-- Data for this task follows --
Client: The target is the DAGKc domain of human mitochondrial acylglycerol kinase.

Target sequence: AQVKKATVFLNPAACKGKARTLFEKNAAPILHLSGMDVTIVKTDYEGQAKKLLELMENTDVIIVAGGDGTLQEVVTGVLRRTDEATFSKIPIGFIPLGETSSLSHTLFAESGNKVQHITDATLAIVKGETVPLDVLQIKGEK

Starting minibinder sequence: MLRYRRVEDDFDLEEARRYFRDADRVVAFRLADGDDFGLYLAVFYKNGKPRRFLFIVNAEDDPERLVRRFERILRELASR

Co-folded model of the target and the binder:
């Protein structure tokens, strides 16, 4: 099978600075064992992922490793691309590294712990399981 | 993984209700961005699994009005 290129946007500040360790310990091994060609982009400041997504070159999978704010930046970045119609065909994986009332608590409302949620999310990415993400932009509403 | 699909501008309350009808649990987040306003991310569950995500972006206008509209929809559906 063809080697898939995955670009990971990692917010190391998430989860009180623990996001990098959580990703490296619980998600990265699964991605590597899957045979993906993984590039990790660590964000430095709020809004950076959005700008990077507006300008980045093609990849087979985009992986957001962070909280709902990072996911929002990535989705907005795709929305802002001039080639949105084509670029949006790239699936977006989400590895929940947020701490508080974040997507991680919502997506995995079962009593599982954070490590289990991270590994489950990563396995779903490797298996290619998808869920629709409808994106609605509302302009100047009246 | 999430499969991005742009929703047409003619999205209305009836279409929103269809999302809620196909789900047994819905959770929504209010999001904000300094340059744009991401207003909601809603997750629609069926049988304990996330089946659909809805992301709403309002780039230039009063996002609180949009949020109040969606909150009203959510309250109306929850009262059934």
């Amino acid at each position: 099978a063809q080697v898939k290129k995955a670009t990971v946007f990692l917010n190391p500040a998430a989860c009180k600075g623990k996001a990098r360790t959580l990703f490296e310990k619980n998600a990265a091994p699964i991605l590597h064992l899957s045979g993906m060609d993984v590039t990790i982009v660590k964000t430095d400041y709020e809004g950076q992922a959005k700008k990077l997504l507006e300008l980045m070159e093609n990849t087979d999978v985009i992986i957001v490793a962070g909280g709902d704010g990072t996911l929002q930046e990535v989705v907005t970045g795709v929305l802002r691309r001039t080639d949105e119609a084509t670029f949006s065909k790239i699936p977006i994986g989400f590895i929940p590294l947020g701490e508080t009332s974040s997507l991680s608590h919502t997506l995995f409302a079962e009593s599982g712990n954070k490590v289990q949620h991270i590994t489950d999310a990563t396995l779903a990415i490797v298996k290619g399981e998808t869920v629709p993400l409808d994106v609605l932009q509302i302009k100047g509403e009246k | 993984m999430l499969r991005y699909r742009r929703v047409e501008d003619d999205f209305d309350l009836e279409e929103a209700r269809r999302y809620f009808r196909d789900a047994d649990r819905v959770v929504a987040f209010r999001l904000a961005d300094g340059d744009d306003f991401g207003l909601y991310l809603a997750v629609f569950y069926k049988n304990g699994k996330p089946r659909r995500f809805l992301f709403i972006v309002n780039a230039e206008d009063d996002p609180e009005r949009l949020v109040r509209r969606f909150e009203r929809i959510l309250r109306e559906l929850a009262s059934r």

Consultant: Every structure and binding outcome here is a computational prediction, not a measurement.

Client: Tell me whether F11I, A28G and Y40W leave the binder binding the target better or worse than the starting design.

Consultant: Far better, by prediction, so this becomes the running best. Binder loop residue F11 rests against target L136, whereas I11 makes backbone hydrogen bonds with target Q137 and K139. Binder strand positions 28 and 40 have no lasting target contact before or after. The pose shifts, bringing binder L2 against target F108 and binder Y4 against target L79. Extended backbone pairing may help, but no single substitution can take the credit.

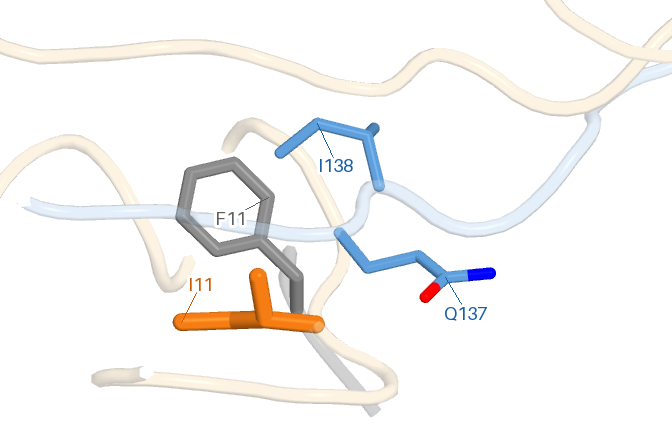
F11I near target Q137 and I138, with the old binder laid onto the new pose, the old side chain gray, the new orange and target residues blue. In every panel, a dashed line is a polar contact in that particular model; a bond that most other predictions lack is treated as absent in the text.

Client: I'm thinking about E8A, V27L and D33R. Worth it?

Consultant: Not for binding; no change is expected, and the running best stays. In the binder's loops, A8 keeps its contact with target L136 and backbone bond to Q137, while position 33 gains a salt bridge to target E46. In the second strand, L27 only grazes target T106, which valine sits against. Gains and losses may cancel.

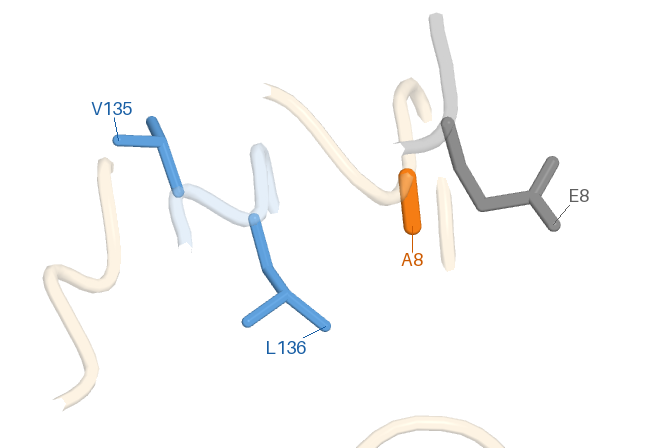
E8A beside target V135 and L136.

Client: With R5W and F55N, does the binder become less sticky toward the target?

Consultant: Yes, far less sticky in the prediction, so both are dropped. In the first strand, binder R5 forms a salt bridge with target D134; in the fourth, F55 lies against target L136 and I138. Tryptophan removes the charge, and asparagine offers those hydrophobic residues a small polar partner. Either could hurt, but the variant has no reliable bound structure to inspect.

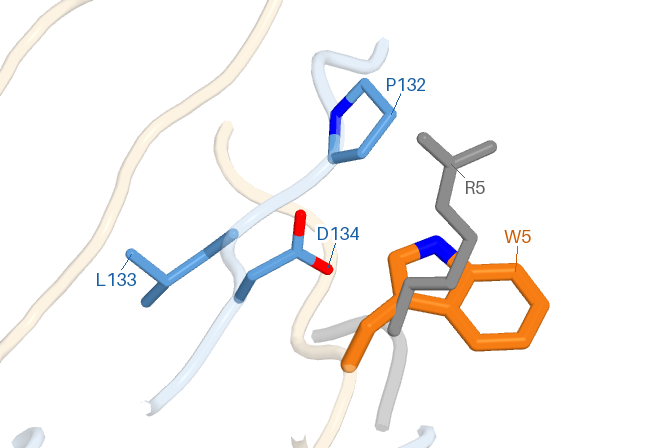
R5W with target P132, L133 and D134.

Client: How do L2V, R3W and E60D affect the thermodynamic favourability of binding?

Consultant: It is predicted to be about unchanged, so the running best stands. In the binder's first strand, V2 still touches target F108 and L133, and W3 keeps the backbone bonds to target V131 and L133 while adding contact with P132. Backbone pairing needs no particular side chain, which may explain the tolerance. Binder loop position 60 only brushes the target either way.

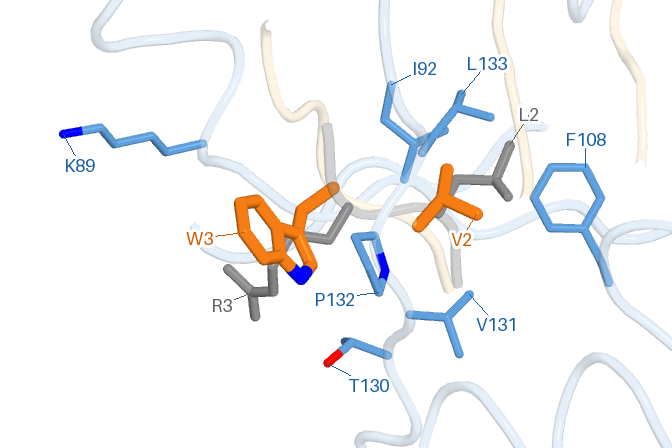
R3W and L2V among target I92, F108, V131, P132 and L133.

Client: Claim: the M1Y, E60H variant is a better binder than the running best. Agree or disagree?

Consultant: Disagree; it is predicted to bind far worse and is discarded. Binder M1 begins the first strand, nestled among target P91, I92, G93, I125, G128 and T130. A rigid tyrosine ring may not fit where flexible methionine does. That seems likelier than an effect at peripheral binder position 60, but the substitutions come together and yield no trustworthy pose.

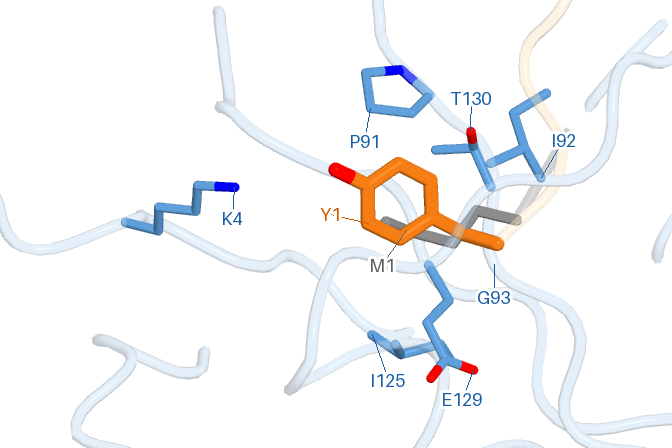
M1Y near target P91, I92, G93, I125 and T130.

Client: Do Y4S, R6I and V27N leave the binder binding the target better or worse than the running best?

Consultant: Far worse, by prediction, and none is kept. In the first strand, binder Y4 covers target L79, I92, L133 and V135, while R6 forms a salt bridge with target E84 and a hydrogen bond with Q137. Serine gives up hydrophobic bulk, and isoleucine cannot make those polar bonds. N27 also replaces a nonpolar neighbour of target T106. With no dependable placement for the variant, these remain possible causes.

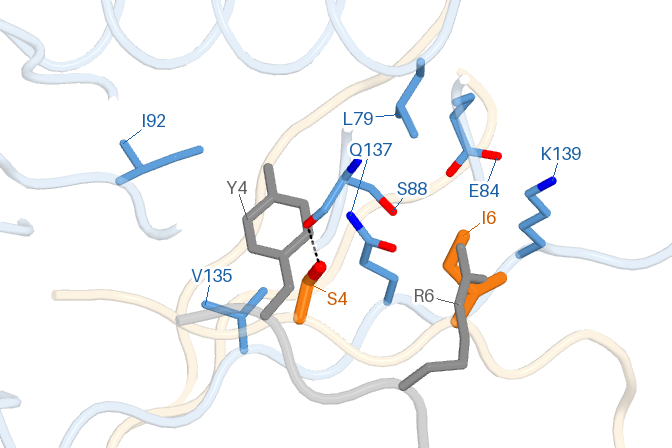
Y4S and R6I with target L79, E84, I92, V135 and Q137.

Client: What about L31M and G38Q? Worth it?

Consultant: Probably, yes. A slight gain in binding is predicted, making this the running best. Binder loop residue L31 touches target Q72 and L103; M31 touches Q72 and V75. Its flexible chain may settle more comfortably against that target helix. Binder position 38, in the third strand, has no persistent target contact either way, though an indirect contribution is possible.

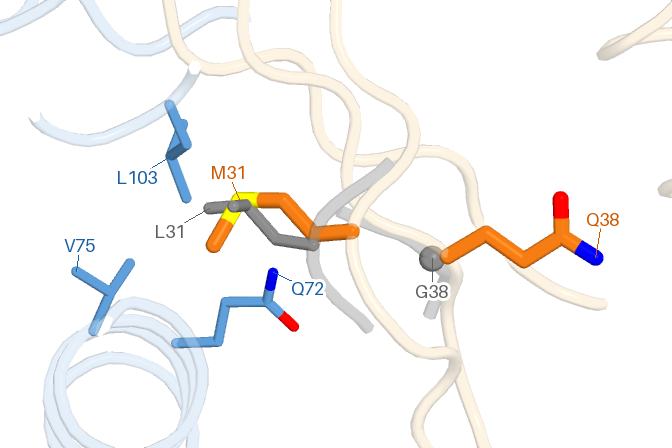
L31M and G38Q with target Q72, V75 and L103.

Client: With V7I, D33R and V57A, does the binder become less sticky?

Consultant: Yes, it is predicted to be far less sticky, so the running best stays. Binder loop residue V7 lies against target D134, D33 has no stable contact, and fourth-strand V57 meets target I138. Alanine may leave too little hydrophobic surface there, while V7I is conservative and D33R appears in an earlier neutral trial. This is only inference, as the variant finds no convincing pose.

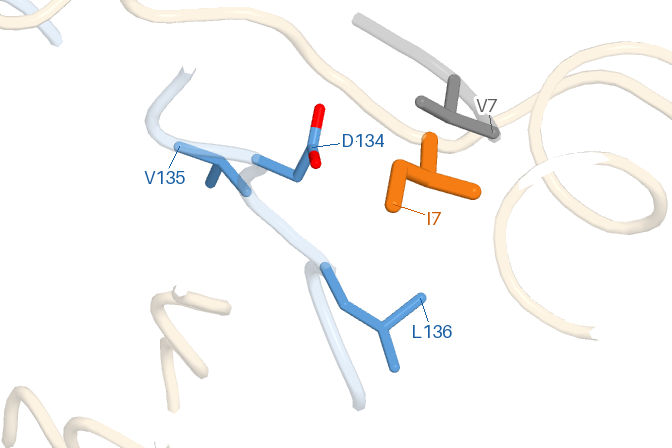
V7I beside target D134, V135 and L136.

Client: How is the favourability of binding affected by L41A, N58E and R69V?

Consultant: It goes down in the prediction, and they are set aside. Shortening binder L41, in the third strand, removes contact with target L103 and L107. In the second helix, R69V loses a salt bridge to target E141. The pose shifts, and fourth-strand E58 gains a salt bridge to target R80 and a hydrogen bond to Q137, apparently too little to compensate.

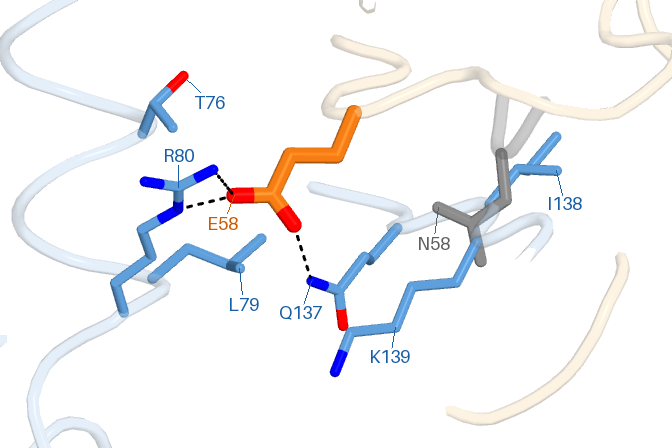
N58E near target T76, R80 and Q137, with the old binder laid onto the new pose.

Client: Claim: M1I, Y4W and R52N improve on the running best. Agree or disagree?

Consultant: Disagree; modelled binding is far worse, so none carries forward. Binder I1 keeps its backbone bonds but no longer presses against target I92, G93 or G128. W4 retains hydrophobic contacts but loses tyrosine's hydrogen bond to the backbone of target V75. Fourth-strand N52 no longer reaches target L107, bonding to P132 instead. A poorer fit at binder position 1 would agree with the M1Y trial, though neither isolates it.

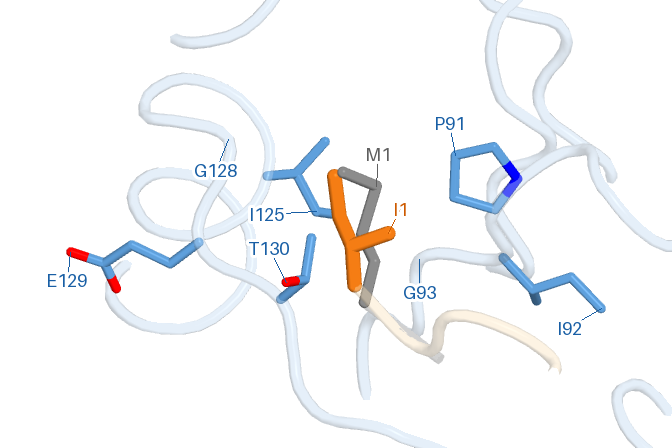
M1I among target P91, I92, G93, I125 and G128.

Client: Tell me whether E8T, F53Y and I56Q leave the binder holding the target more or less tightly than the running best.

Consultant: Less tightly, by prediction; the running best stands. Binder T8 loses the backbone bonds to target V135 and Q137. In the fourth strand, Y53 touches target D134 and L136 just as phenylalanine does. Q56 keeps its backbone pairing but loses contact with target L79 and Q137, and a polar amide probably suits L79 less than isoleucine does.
-- Data for this task concluded --
#### [What is being asked]
In the listing above, find the line with "Consultant: Every structure" and the line with "Client: Tell me whether F11I, A28G". Output those two lines and every line between them, exactly as written.

#### [Solution]
Consultant: Every structure and binding outcome here is a computational prediction, not a measurement.

Client: Tell me whether F11I, A28G and Y40W leave the binder binding the target better or worse than the starting design.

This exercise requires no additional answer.